Attending Oracle Ravello Blogger Day last month provided me deep insight into two products I knew little about before attending, Oracle Cloud and Ravello. After the excellent deep dive provided and the basic melting of my brain on all things hypervisor, virtualization, and cloud, crafting an intelligible post seems a formidable challenge. But here we go:
Oracle has a cloud?! Yup. And they are pretty serious about where they are taking this. Over the last three years, there’s been a serious commitment to time and resources to build this thing and to build it right. Clay Magouyrk, VP of Oracle Cloud Infrastructure, jokingly commented one best things about being late to the cloud game is learning from other peoples mistakes. Cloud isn’t new and watching what is working for the market leaders and avoiding their pitfalls is practically industry tradition. But there’s differentiation here as well, with Oracle touting non over-subscription, predictable latency, bare metal access, and competitive pricing. The Oracle cloud still has construction work to be done – only two US regions (think availability zones) are available at this time, but a European region is soon to be established.
Ravello, what is is? Ravello uses nested virtualization to allow you to bring your VMware based applications into the cloud without changing anything about them. It reads the metadata of your virtual machines, sets up your virtual networking for you, and presto! You have your VMware environment running on cloud infrastructure. Why is this handy? Well, lots of vExperts have already leveraged this for their studies and lab environments. Being able to test large scale scenarios without laying out great big wads of cash into your own virtual infrastructure is huge. For you networkers, this reminds me of Forward Networks where you basically have an accurate running copy of your network that you can break as you will. My favorite case study presented at Oracle Ravello Blogger Day was a network security company whose Ravello template, comprised of hundreds of endpoints and servers, is used to train engineers using true-to-life malware incidents.
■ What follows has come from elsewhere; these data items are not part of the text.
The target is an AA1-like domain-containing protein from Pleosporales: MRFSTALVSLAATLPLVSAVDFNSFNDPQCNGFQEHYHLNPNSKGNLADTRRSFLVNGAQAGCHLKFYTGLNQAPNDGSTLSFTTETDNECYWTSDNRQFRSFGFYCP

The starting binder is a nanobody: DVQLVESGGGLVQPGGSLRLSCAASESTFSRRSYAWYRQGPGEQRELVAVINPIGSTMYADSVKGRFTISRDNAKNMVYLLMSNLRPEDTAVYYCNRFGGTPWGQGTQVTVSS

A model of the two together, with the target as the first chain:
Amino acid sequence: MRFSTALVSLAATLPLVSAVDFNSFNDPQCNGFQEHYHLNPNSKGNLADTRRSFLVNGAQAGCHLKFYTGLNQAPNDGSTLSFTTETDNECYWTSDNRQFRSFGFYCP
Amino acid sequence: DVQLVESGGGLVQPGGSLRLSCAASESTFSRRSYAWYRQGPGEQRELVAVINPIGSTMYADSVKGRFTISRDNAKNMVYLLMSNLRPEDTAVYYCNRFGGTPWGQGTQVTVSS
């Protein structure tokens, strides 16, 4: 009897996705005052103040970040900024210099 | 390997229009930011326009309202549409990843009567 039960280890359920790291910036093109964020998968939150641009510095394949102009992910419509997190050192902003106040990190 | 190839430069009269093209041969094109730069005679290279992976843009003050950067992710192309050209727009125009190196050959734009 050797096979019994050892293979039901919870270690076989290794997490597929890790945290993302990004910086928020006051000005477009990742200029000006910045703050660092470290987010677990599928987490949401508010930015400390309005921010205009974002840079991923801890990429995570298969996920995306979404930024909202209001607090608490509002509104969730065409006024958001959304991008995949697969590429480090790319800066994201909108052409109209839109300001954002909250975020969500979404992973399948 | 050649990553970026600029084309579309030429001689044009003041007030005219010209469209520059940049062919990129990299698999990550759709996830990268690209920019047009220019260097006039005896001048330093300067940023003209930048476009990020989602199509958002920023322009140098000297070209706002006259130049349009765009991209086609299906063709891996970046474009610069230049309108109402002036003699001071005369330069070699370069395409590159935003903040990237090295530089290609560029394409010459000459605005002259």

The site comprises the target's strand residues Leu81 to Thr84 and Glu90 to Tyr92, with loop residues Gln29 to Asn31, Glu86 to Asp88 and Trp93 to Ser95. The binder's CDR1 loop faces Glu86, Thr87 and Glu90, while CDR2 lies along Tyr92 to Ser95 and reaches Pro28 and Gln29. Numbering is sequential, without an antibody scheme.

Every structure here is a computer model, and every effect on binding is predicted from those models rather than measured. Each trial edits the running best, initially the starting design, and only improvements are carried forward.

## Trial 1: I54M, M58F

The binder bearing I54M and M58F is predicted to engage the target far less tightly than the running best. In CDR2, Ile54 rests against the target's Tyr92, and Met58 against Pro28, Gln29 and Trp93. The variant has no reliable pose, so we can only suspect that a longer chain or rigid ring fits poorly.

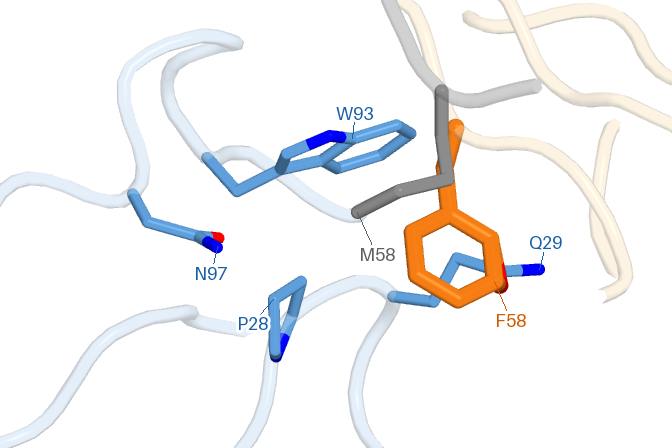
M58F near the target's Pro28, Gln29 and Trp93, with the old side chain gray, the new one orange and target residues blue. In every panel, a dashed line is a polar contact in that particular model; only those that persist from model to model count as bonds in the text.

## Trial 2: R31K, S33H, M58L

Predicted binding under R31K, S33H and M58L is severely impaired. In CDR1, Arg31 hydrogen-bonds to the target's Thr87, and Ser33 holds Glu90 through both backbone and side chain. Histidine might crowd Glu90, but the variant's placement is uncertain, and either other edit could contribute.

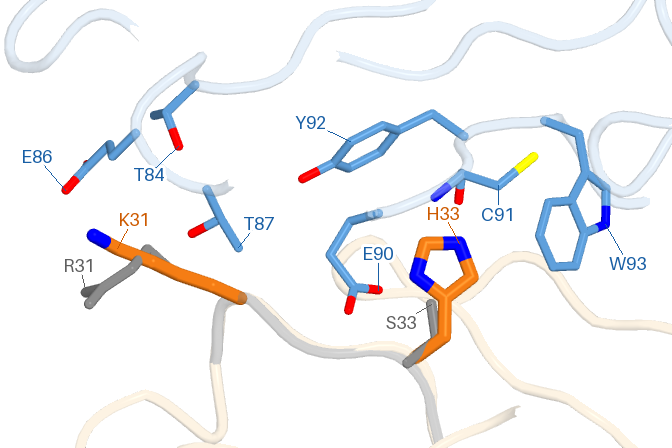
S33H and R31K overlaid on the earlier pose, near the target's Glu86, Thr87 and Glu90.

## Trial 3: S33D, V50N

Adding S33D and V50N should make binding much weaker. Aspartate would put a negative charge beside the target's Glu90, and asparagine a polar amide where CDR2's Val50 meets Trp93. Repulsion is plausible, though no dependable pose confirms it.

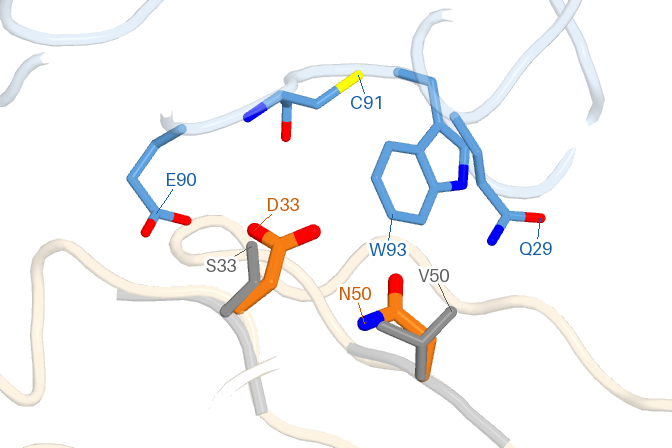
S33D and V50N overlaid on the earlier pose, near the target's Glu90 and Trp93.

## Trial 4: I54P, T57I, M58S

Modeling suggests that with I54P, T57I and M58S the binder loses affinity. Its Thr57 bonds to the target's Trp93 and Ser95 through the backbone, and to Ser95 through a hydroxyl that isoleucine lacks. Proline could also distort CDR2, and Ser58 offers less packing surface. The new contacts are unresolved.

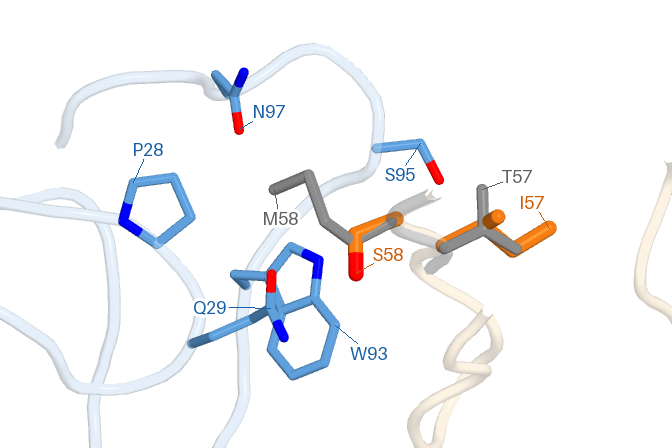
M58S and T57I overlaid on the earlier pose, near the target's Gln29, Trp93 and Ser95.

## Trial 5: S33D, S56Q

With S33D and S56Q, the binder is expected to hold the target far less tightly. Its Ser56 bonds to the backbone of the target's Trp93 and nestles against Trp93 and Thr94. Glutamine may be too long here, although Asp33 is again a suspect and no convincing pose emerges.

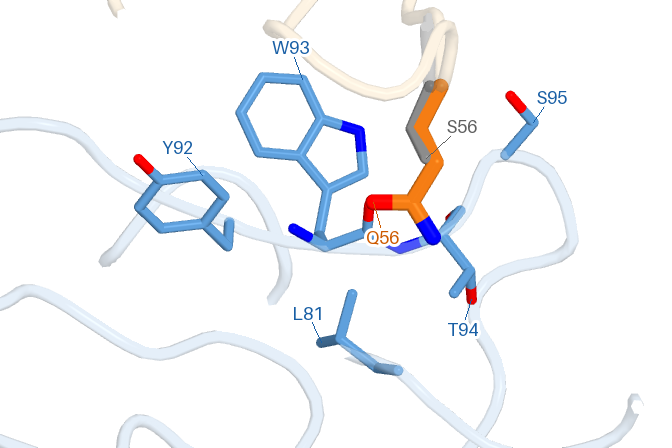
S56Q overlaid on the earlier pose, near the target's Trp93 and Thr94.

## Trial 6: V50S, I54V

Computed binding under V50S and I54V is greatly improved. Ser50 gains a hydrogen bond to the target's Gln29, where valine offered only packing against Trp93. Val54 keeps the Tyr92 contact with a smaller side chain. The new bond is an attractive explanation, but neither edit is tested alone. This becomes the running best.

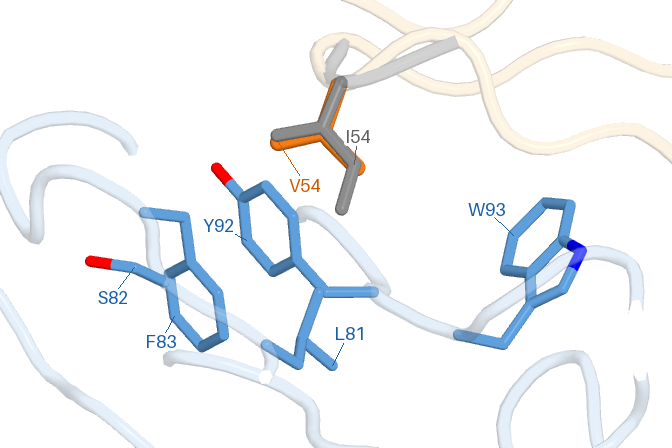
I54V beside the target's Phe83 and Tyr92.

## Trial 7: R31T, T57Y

Why Ravello and Oracle Cloud together? Ravello has in the past been cloud agnostic and still plans to stay that way, but there will be added benefits if you chose to run Ravello on Oracle cloud – those benefits stemming from the ability of Ravello developers to tap into the underlying infrastructure and eek out that extra bit of performance. I would try to explain the hypervisor intricacies that allow this dark magic to happen, but I would quickly resort to words like abracadabra and shibboleet.
Fortunately, many of my vExpert friends have already blogged on the finer details of Oracle Cloud and the Ravello announcements and I highly encourage you to check these out:
Chris Wahl (@chriswahl): Getting Nerdy on the Oracle Ravello Cloud Service
Ather Beg (@atherbeg): Oracle Ravello Blogger Day – Part 1: Oracle Cloud Oracle Ravello Blogger Day – Part 2: Ravello
Gareth Edwards (@garethedwards86): Ravello 2017 Bloggers Conference – Opening Post #RBD1
Max Mortillaro (@darkkavenger): RT1 – Oracle Cloud Strategy: Part 1 – Oracle Ravello Cloud Service
Matt Leib (@MBLeib): Ravello Systems Changing the Game
James Green (@jdgreen): Can Oracle Build a Viable Public Cloud
Keith Townsend (@CTOAdvisor): Oracle’s Cloud Investment is Real
Tim Smith (@tsmith_co): Ravello and the Oracle Cloud Journey
Disclaimer: While Mark Troyer and the awesome folks at Teck Reckoning were very generous to invite me to this fantastic event which was awesome, my opinions are totally my own, as all redheads are far too stubborn to have it any other way.